## DIRECTIONS FOR THIS TASK
Whenever a line of the entries below holds the string "sequence", copy that line and return it.

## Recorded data

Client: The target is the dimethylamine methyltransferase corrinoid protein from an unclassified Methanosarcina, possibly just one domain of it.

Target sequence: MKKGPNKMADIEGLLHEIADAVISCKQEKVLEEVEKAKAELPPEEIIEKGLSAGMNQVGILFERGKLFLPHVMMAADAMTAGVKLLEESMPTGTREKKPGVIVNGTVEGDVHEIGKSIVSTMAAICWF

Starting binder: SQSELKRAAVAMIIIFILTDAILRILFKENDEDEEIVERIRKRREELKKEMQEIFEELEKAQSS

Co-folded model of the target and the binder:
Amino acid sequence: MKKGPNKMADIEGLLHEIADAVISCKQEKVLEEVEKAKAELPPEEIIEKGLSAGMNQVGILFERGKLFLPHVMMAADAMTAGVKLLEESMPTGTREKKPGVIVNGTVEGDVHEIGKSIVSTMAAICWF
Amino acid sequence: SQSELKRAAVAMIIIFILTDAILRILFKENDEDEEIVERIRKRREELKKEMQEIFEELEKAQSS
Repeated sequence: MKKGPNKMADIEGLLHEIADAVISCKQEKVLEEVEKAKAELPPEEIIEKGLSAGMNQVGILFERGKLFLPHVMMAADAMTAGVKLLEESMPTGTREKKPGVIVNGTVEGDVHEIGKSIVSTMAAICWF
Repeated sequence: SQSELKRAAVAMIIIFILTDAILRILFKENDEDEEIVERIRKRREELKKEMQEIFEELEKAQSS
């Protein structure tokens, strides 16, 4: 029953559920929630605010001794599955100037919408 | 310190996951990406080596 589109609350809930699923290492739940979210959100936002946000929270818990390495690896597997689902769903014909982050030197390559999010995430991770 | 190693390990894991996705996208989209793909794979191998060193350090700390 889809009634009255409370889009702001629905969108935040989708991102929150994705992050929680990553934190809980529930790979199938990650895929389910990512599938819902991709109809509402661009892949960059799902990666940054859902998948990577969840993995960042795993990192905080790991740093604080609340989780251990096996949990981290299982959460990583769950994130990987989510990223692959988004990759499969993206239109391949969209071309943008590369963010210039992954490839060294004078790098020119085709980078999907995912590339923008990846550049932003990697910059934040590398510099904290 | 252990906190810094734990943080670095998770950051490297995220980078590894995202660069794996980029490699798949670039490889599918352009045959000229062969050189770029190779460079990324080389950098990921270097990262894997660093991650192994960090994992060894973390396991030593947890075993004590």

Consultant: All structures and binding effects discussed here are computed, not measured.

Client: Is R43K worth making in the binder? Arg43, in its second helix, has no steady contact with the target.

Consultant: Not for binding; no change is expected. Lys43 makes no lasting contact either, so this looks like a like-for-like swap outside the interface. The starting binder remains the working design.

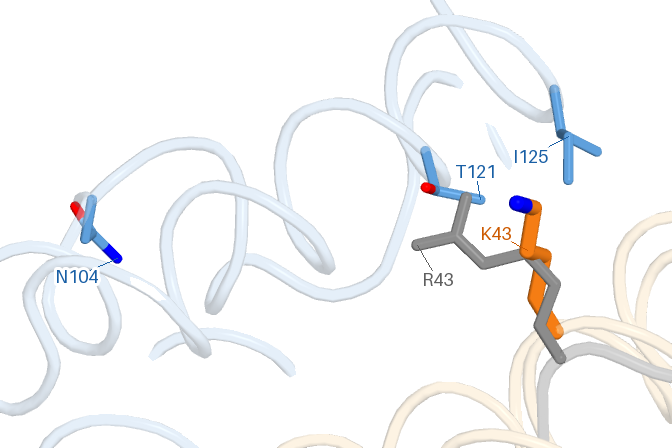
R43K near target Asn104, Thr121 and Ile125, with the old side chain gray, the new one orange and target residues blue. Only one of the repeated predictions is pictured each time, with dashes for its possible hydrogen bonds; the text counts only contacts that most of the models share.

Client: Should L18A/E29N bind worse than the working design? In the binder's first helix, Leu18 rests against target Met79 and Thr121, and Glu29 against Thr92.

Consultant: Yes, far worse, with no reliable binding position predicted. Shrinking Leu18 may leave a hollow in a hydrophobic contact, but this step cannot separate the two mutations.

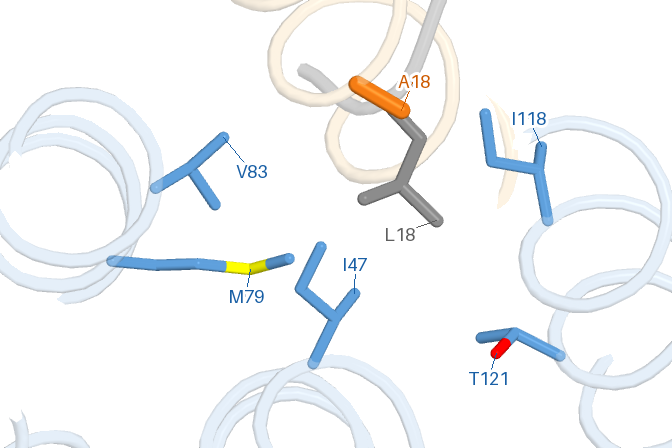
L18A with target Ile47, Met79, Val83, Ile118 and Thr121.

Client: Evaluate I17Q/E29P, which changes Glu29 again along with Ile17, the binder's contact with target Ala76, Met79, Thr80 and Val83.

## RESPONSE BOX
Target sequence: MKKGPNKMADIEGLLHEIADAVISCKQEKVLEEVEKAKAELPPEEIIEKGLSAGMNQVGILFERGKLFLPHVMMAADAMTAGVKLLEESMPTGTREKKPGVIVNGTVEGDVHEIGKSIVSTMAAICWF
Amino acid sequence: MKKGPNKMADIEGLLHEIADAVISCKQEKVLEEVEKAKAELPPEEIIEKGLSAGMNQVGILFERGKLFLPHVMMAADAMTAGVKLLEESMPTGTREKKPGVIVNGTVEGDVHEIGKSIVSTMAAICWF
Amino acid sequence: SQSELKRAAVAMIIIFILTDAILRILFKENDEDEEIVERIRKRREELKKEMQEIFEELEKAQSS
Repeated sequence: MKKGPNKMADIEGLLHEIADAVISCKQEKVLEEVEKAKAELPPEEIIEKGLSAGMNQVGILFERGKLFLPHVMMAADAMTAGVKLLEESMPTGTREKKPGVIVNGTVEGDVHEIGKSIVSTMAAICWF
Repeated sequence: SQSELKRAAVAMIIIFILTDAILRILFKENDEDEEIVERIRKRREELKKEMQEIFEELEKAQSS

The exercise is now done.